Incorporating results from 2000 patients, including 1002 who had consumed a reduced-protein diet, Fouque and Laville found that 113 renal deaths had occurred in the low-protein group and 168 in the higher-protein group. However, the authors stated that they were unable to confirm through their analysis an optimal protein intake level for persons with kidney failure. ^[39]

Current recommendations for a low-protein diet prior to the initiation of dialysis are 0.8-1 g of protein/kg of weight, with an additional gram of protein added for each gram of protein lost in the urine (for patients with nephrotic syndrome). Patients with advanced uremia or malnutrition are not candidates for a low-protein diet.

Patients with CKD should be on a diet low in potassium (2-3 g/day), phosphate (2 g/day), and sodium (2 g/day).

Inpatient care

Inpatient care is required when patients have a uremic emergency, such as hyperkalemia, hypervolemia, acidosis, pericardial effusion with symptoms, or uremic encephalopathy; these patients require emergent dialysis.

Initiate dialysis gently (2-h initial session) to avoid dialysis disequilibrium syndrome, but dialysis should continue long enough to remove potassium if it is being initiated for this reason.

Therapy should be initiated with the care and oversight of a nephrologist and may need to occur in the intensive care unit if the patient is unstable or has cardiac abnormalities secondary to acidemia or hyperkalemia.

Outpatient care

Outpatient care should be administered under the direction of the consulting nephrologist.

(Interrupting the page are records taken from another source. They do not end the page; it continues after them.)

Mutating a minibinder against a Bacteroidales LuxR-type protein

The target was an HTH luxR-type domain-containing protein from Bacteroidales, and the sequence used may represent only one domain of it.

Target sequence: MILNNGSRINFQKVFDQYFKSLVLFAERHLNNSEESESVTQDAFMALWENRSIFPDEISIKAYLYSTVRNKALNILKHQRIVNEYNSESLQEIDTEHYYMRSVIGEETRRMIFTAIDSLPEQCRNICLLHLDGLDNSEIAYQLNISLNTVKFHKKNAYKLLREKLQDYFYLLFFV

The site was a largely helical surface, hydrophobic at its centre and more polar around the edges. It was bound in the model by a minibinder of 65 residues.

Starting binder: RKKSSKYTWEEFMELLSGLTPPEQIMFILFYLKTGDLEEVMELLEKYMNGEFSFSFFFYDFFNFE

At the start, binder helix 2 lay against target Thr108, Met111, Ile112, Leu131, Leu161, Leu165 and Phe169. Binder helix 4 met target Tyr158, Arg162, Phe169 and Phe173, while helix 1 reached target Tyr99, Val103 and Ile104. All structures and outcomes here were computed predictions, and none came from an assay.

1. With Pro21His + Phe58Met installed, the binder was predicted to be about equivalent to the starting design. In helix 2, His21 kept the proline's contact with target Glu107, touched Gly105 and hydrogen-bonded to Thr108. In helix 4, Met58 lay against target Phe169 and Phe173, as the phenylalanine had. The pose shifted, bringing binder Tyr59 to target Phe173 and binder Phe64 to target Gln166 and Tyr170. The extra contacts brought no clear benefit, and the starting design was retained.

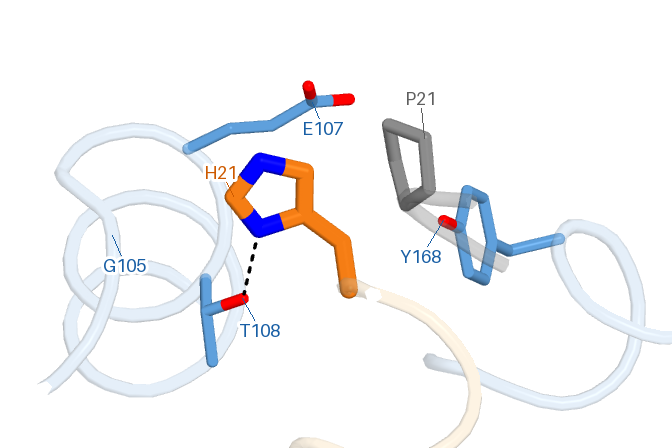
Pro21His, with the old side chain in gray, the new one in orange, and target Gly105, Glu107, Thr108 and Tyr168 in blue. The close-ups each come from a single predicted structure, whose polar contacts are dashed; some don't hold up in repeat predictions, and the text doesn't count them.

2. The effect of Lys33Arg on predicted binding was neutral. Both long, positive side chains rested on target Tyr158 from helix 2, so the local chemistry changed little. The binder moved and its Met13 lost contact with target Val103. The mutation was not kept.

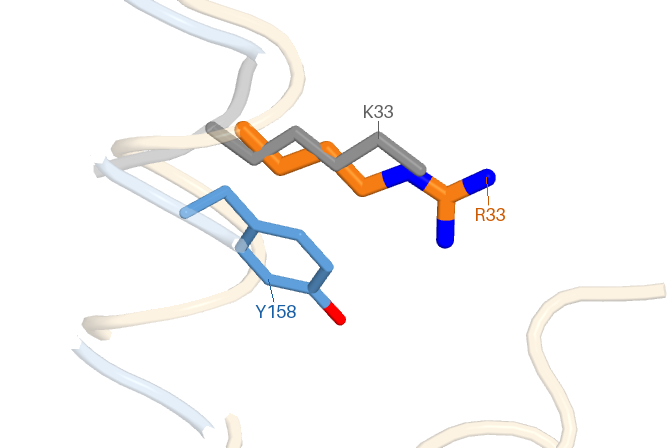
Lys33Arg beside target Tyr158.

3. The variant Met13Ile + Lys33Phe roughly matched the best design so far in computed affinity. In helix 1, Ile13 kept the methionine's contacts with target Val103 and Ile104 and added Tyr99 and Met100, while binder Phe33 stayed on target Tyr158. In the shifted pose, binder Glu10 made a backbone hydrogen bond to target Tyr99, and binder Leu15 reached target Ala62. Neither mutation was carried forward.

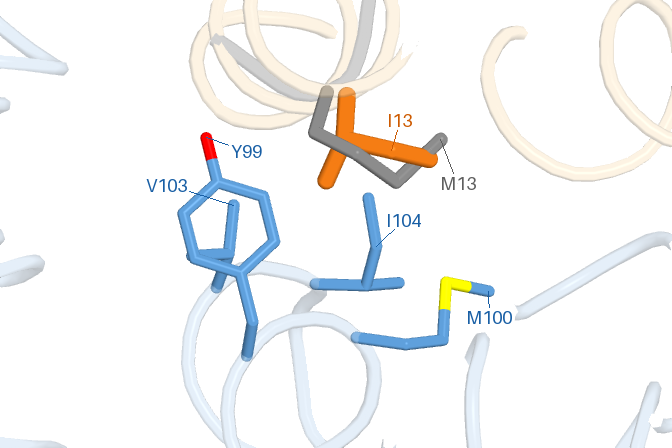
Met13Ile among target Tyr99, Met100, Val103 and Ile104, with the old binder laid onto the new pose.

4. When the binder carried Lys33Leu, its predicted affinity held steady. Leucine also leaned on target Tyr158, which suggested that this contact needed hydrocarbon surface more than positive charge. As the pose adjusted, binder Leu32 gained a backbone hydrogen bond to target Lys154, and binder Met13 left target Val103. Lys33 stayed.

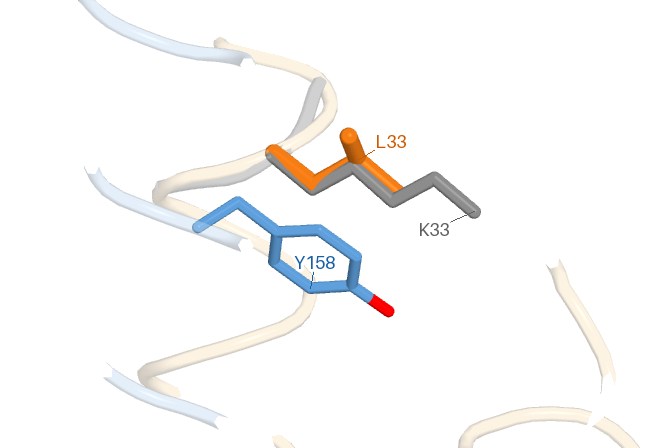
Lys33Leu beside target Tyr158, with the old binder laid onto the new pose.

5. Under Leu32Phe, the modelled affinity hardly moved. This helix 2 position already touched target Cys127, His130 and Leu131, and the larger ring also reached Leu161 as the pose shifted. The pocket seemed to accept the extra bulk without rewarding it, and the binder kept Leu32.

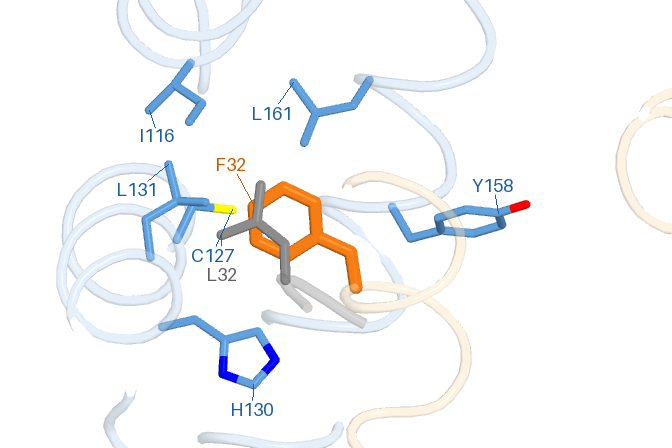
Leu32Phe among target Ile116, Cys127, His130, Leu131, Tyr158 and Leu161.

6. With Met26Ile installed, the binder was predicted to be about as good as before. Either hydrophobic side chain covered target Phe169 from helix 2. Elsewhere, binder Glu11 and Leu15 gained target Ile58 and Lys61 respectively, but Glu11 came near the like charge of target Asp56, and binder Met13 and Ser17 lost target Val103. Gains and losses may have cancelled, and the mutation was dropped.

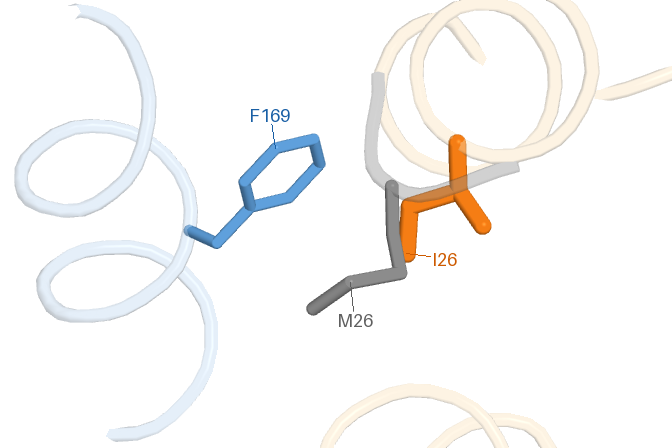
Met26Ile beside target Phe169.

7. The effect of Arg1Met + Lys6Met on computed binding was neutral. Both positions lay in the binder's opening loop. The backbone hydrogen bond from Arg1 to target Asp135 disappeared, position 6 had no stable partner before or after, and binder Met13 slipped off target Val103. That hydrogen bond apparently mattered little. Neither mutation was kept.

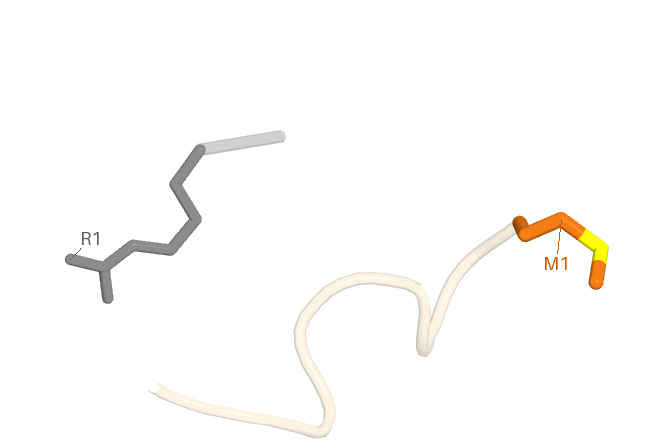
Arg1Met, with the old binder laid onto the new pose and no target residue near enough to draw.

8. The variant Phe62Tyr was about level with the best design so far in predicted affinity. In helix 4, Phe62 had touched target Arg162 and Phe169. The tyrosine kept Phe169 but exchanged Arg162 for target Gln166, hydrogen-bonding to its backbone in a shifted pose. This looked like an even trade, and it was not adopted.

Outpatient care may include the initiation of chronic renal replacement therapy, such as peritoneal dialysis or hemodialysis.

In/out patient medications

Inpatient medications include those that are necessary for emergent treatment of underlying disorders associated with uremia (emergent treatment of hyperkalemia, acidosis, and hypocalcemia).

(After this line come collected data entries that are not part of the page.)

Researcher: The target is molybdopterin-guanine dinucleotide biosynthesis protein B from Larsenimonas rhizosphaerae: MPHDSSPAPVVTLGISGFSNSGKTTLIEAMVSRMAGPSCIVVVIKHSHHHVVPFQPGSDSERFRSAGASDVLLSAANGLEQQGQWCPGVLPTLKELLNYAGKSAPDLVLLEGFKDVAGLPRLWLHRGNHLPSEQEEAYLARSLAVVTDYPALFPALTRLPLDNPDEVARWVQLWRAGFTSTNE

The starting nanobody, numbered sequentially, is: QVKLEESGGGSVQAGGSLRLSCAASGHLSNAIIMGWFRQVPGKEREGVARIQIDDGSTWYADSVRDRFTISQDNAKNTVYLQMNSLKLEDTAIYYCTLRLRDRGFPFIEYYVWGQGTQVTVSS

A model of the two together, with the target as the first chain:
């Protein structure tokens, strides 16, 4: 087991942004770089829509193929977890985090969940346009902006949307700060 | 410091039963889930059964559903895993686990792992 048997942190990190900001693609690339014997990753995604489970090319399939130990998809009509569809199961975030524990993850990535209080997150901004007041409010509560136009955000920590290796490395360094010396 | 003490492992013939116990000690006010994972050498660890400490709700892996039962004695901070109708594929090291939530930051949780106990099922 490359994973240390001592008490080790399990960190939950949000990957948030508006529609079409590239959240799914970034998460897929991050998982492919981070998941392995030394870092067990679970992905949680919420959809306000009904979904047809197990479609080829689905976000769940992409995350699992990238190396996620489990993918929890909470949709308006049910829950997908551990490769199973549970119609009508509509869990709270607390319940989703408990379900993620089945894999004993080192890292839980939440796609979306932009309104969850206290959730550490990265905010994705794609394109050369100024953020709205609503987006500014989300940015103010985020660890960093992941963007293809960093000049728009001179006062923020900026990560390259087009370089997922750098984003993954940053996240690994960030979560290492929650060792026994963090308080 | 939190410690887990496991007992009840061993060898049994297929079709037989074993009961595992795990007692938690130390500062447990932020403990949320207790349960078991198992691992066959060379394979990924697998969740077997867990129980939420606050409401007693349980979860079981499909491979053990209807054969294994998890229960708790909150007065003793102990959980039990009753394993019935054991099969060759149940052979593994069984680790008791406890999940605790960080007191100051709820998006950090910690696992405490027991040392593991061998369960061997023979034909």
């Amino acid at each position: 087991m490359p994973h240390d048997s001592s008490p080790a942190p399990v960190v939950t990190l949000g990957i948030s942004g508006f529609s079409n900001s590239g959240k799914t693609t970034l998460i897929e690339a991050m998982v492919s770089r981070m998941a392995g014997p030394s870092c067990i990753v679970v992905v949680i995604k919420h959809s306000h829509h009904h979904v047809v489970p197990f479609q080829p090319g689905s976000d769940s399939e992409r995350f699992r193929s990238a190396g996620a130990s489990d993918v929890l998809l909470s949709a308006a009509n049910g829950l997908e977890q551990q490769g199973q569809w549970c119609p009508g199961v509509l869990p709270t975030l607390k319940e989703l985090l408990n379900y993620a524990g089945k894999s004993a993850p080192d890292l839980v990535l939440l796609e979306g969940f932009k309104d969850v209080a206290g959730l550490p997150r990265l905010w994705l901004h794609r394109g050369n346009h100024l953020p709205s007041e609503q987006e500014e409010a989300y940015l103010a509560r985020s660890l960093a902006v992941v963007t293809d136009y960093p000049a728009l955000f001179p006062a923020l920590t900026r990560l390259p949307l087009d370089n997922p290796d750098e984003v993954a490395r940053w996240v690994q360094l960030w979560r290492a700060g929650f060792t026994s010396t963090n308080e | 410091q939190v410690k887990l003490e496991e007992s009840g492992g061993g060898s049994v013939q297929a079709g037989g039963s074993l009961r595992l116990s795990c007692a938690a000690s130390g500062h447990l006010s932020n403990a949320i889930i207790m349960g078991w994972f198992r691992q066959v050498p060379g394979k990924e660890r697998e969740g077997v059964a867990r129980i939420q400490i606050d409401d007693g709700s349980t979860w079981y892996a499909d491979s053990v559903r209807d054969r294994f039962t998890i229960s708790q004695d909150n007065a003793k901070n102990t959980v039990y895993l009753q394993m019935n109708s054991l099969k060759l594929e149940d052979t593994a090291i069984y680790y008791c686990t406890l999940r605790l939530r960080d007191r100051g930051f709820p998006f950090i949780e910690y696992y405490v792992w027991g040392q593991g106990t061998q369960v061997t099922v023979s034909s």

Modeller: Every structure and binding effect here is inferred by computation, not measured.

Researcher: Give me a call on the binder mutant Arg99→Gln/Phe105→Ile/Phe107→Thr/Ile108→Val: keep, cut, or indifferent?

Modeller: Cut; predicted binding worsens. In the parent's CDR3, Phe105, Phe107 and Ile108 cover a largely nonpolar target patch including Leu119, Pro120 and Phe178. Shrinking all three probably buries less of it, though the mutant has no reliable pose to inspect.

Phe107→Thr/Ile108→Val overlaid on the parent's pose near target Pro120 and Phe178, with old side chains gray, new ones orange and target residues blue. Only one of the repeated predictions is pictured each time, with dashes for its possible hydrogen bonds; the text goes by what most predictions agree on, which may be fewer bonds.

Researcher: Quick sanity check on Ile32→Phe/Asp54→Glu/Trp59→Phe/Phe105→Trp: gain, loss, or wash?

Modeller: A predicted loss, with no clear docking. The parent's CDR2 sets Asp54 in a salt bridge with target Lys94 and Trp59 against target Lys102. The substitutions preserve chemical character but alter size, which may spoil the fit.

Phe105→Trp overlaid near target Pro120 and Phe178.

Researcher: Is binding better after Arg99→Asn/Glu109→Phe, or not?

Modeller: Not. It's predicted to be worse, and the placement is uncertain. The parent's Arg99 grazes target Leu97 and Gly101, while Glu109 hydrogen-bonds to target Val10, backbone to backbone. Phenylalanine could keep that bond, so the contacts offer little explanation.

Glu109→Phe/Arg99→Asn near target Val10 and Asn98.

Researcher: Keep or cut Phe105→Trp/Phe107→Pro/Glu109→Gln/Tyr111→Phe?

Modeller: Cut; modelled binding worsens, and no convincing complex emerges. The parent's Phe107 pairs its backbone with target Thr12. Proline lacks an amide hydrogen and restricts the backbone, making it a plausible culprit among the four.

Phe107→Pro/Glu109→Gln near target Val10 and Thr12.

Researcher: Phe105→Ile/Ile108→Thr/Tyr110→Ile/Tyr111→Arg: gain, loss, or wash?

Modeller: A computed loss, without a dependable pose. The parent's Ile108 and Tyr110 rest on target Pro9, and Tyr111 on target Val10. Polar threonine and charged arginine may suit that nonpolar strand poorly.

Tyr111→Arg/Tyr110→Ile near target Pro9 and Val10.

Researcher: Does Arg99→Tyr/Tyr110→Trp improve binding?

Outpatient medications include EPO for anemia, iron, phosphate binders, calcitriol for PTH suppression and hypocalcemia, water-soluble vitamins (eg, folate, vitamin C), and, potentially, oral bicarbonate solution or tablets for acidosis.

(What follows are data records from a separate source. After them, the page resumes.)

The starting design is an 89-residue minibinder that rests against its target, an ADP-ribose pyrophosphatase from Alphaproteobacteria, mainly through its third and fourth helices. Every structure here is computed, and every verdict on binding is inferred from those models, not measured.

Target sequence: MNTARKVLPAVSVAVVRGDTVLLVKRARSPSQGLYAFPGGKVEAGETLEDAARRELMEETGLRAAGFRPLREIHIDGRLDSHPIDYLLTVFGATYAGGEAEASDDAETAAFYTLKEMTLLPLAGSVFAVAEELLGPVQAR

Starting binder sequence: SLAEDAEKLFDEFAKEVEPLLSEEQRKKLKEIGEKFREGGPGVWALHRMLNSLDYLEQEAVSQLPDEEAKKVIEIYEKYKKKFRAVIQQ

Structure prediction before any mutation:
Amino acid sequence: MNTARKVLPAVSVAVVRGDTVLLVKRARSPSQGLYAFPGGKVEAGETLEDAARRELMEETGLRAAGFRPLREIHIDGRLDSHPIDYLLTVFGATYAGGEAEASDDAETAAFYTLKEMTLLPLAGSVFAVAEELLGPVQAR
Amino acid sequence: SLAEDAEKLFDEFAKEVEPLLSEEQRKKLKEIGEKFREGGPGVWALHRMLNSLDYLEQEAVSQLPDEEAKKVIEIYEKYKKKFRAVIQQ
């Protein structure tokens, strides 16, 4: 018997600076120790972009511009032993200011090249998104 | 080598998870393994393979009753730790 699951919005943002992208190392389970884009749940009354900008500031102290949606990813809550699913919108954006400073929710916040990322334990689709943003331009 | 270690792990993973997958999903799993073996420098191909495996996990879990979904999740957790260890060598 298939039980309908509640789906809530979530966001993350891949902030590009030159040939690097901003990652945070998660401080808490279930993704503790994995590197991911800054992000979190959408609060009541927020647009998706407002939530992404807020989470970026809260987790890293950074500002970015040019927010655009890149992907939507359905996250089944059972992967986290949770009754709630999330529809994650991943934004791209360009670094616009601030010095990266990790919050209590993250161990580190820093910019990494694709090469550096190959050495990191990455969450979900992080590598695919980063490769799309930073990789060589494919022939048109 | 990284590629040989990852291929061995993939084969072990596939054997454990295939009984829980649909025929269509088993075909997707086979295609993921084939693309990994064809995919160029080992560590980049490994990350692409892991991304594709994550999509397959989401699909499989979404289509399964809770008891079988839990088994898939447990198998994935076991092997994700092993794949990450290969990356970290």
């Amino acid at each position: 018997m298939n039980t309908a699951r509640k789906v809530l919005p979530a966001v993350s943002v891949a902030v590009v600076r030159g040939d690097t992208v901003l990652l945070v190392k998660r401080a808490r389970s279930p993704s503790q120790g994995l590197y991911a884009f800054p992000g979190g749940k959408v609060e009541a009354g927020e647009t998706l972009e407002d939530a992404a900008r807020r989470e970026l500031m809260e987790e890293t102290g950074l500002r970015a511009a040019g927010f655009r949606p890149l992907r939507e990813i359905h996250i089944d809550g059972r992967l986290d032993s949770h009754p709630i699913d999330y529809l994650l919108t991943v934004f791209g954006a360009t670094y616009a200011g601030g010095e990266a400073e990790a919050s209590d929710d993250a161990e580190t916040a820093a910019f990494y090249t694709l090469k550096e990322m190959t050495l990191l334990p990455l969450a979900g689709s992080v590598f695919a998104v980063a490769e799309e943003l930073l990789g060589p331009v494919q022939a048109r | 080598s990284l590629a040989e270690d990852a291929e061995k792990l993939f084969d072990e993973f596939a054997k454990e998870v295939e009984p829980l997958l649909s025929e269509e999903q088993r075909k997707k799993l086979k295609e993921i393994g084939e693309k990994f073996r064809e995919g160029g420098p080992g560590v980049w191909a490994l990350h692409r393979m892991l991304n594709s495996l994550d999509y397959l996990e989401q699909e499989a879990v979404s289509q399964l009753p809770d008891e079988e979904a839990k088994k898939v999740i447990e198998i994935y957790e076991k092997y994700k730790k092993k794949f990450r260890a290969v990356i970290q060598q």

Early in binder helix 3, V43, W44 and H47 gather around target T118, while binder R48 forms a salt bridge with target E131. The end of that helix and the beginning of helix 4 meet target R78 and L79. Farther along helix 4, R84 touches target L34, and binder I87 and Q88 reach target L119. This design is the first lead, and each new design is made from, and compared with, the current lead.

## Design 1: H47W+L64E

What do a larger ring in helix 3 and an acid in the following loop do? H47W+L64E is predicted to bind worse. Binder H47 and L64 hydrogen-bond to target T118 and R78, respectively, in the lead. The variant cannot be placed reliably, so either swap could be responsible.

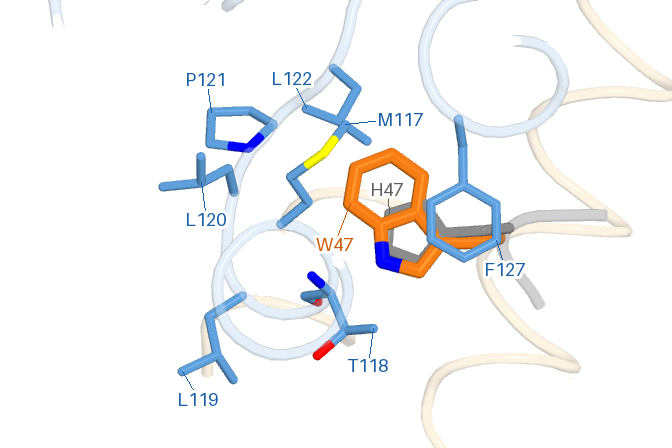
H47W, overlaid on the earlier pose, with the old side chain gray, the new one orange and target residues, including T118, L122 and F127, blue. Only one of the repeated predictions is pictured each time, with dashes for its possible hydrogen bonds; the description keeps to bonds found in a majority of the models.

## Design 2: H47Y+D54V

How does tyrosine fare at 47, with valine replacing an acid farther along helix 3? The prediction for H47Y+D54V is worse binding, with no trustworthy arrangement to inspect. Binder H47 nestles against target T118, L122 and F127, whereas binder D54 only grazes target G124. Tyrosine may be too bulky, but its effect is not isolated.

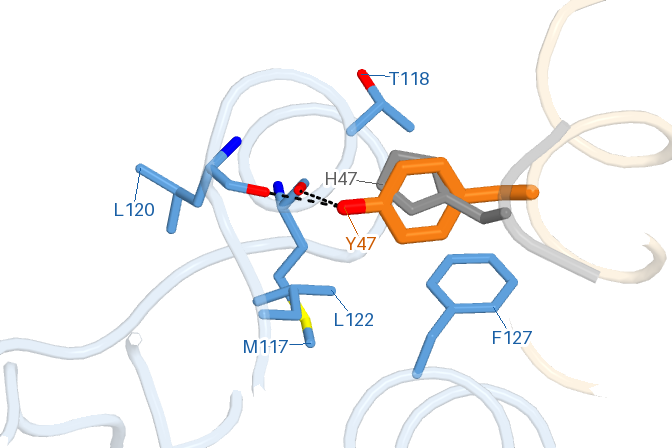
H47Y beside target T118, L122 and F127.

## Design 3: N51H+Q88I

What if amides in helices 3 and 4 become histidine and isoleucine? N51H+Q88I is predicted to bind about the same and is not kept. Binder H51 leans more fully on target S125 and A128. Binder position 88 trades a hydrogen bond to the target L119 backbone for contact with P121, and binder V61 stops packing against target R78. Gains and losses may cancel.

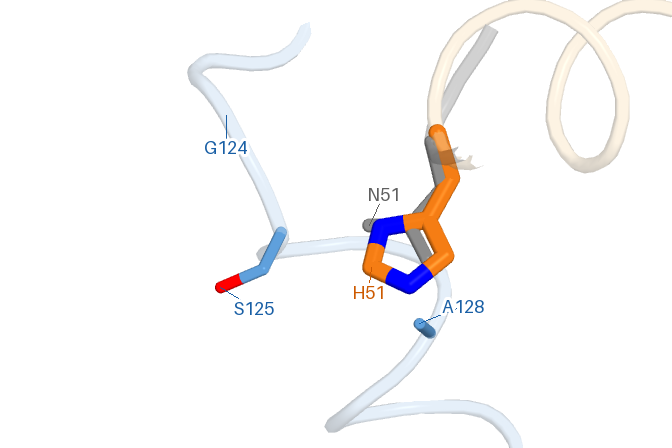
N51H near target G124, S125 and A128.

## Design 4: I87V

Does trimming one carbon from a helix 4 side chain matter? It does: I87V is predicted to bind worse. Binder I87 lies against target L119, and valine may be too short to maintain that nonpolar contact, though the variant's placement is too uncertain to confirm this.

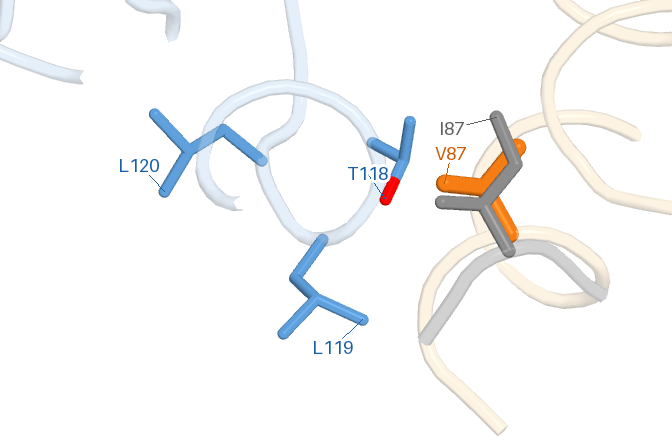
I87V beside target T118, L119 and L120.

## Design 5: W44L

Avoid nephrotoxic medications such as NSAIDs, renal toxic aminoglycoside antibiotics, and other potential renal toxins.

N -acetyl-cysteine can be administered before and after radiologic imaging that requires intravenous contrast (eg, CT scan, renal angiogram, intravenous pyelogram), to avoid nephrotoxicity. However, consider an alternative method of imaging (eg, ultrasonography, MRI) in this setting to avoid AKI, particularly in patients with diabetes.